### Records from a collection
* * * * * * * * *
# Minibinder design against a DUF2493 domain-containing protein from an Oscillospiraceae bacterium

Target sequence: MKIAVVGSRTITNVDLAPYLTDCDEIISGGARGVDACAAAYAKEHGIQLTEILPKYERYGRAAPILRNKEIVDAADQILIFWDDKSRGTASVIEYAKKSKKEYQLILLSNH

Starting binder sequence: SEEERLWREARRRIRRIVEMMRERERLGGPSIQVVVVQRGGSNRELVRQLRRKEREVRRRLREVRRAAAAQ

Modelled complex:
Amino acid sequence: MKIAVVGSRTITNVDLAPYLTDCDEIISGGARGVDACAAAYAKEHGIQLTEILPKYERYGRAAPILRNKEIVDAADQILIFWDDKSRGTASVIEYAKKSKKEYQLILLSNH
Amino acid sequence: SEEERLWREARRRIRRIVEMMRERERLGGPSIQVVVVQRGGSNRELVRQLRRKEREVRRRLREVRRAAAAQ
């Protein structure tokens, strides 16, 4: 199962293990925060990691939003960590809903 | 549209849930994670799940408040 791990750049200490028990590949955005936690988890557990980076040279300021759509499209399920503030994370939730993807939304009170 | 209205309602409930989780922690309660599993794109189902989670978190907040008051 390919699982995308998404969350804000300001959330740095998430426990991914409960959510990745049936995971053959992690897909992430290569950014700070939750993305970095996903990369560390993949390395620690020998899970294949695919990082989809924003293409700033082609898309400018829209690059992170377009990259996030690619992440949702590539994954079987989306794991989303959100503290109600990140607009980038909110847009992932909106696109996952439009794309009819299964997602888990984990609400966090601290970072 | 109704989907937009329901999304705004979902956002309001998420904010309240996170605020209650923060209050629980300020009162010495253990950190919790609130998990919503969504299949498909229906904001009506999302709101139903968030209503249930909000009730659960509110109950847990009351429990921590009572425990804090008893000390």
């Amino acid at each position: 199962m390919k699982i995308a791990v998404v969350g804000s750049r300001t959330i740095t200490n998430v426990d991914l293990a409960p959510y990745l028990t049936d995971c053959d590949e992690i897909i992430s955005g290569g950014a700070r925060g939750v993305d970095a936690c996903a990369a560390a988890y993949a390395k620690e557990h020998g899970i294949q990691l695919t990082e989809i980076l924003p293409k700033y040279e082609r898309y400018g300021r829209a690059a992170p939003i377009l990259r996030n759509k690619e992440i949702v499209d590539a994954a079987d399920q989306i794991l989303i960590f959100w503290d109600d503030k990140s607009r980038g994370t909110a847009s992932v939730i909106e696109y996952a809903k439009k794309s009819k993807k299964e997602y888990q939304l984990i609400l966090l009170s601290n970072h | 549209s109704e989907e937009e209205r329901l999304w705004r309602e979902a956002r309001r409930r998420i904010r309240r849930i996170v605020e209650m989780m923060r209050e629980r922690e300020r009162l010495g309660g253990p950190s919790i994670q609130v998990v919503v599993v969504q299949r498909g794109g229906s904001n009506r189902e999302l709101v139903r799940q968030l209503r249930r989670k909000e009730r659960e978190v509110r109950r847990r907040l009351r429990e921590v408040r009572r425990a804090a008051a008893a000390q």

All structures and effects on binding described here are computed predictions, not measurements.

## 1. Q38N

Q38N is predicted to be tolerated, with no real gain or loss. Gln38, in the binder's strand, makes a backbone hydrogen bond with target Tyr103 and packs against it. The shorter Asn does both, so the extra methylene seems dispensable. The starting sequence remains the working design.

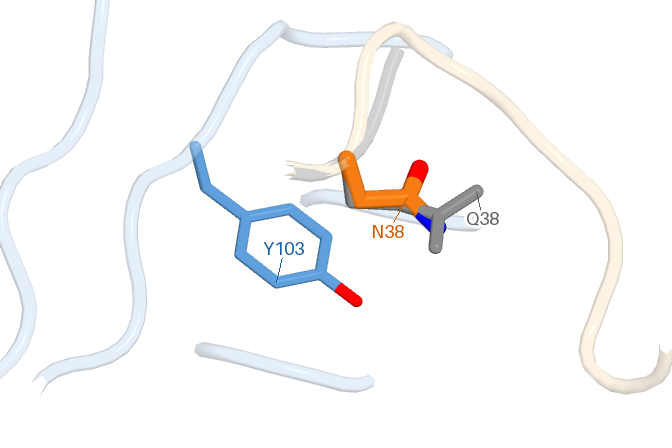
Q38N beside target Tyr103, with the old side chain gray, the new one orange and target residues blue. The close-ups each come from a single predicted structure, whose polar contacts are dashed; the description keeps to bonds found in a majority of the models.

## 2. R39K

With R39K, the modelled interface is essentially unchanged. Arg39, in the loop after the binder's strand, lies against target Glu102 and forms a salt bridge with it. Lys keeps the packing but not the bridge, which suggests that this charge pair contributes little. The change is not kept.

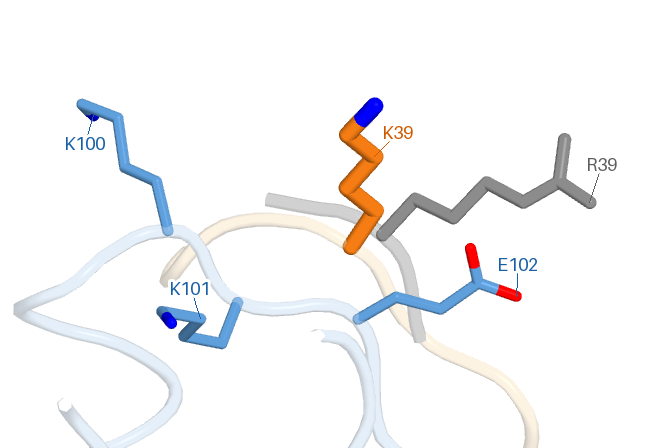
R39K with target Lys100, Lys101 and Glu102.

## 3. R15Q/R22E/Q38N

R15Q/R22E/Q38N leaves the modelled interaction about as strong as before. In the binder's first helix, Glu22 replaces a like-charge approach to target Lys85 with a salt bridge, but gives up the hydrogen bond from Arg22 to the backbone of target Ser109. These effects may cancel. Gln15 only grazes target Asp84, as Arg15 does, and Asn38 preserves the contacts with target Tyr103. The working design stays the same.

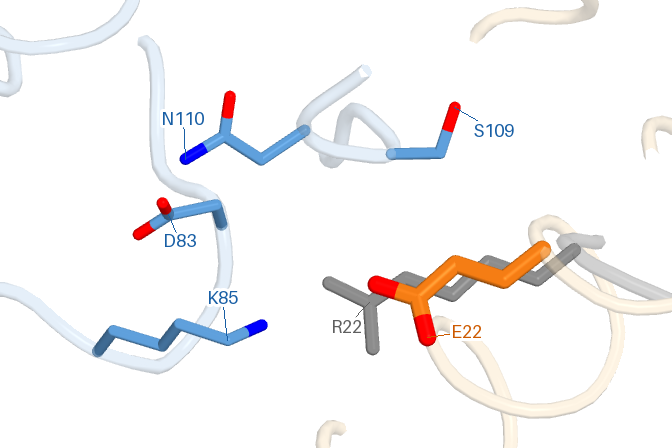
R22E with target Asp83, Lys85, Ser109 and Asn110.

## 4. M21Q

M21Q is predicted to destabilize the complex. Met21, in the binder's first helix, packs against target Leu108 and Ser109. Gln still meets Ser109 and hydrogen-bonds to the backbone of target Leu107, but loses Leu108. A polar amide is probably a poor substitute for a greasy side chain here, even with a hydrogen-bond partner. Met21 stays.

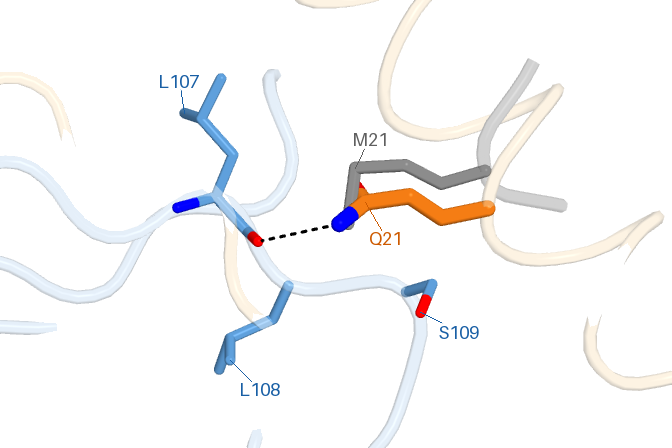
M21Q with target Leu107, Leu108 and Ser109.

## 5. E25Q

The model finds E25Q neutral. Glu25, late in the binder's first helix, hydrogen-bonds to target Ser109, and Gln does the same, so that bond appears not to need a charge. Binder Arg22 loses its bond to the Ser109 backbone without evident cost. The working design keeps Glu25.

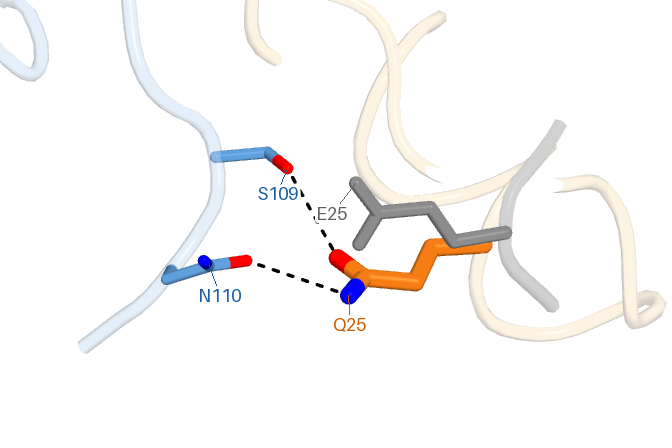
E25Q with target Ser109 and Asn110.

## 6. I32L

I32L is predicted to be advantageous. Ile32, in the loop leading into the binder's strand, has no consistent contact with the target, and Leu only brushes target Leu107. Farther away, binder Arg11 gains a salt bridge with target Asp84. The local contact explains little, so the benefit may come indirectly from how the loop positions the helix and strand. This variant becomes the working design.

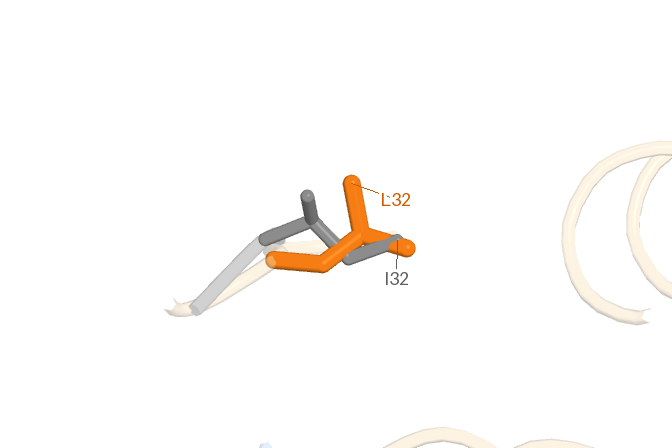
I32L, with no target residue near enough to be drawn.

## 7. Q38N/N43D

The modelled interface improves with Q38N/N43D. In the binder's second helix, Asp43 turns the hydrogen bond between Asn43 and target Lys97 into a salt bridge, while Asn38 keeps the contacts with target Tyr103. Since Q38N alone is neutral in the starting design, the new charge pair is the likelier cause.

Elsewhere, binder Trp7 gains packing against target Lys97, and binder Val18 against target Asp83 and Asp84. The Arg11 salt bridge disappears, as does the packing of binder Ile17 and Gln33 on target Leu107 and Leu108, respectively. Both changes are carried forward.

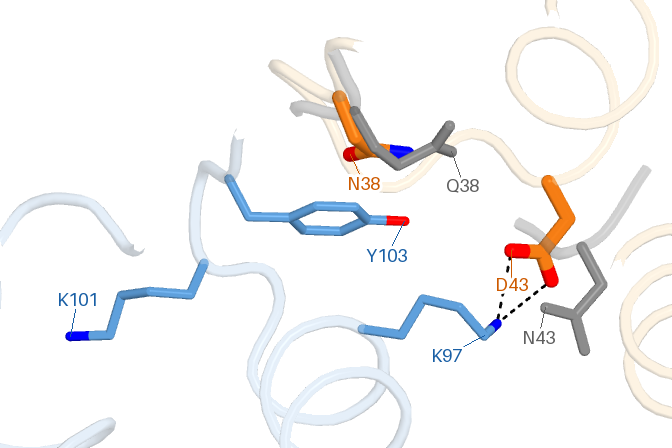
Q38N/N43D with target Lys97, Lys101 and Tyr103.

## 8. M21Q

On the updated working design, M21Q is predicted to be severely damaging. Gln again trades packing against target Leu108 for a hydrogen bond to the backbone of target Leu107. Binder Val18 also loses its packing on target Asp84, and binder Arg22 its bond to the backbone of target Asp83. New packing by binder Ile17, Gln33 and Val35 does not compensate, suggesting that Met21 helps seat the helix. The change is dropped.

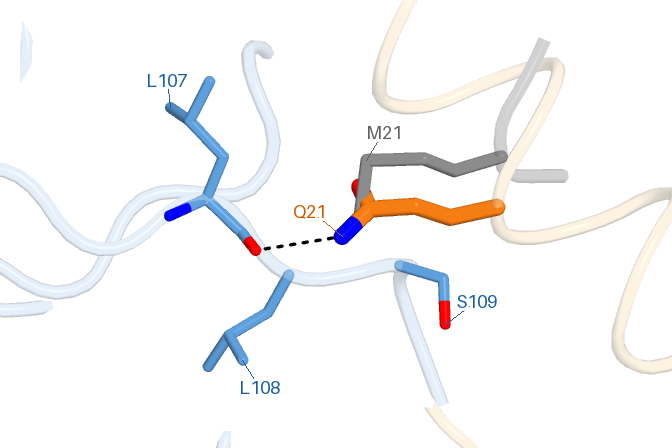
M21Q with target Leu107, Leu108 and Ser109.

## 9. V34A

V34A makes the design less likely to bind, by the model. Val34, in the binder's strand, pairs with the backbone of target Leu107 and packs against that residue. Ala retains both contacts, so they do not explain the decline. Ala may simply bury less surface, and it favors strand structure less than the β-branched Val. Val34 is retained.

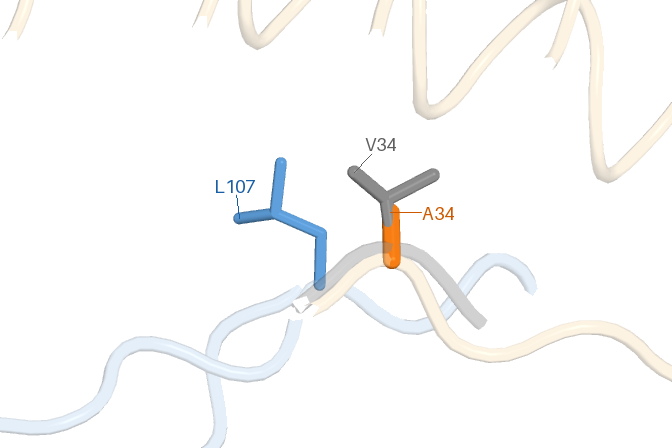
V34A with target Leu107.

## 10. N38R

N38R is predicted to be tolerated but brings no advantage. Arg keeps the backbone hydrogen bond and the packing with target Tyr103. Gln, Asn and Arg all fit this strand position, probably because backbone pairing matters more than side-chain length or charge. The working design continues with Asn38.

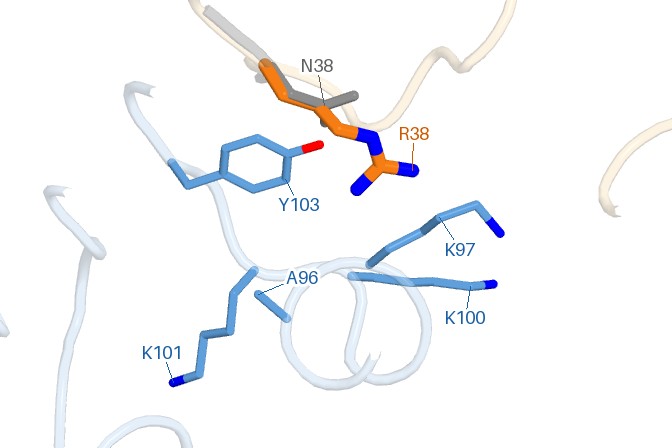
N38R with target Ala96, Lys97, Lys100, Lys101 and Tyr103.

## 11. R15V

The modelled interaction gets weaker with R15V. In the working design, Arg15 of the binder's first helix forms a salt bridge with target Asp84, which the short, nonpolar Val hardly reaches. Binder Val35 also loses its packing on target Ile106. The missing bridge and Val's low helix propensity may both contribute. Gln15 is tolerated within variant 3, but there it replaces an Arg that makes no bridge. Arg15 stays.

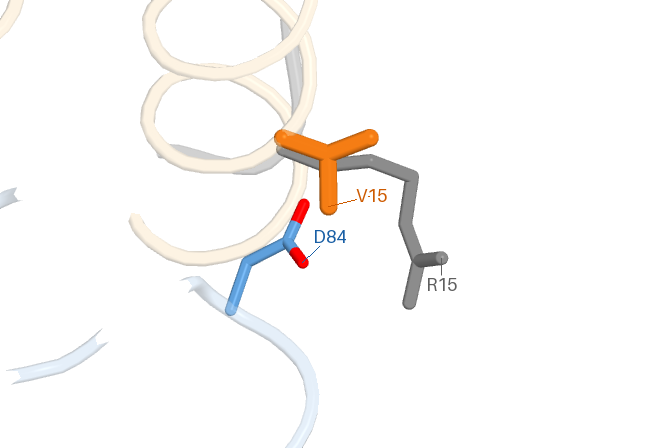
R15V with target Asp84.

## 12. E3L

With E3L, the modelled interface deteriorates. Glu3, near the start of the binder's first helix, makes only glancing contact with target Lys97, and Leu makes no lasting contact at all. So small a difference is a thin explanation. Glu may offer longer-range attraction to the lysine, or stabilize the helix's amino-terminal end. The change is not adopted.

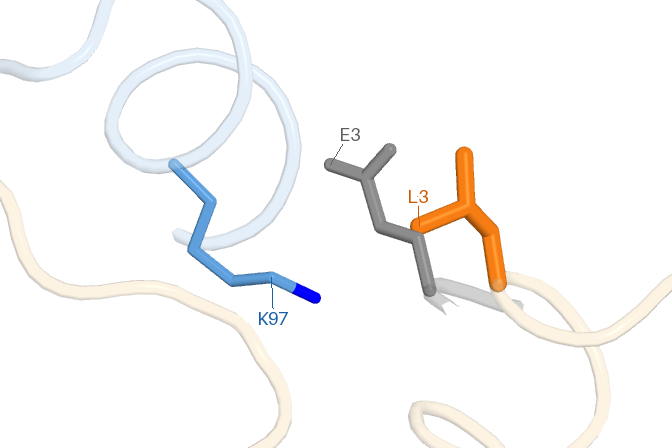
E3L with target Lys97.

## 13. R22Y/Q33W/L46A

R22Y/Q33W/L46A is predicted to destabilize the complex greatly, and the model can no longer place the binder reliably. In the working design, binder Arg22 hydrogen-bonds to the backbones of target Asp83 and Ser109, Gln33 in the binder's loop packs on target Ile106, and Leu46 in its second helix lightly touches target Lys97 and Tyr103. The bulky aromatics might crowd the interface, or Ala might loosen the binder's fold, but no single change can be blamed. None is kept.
* * * * * * * * *
### YOUR OBJECTIVE
Line count for the string "SEEERLWREARRRIRRIVEMMRERERLGGPSIQVVVVQRGGSNRELVRQLRRKEREVRRRLREVRRAAAAQ": tally the lines of the records above that contain it and give only the result.

### TASK RESPONSE
2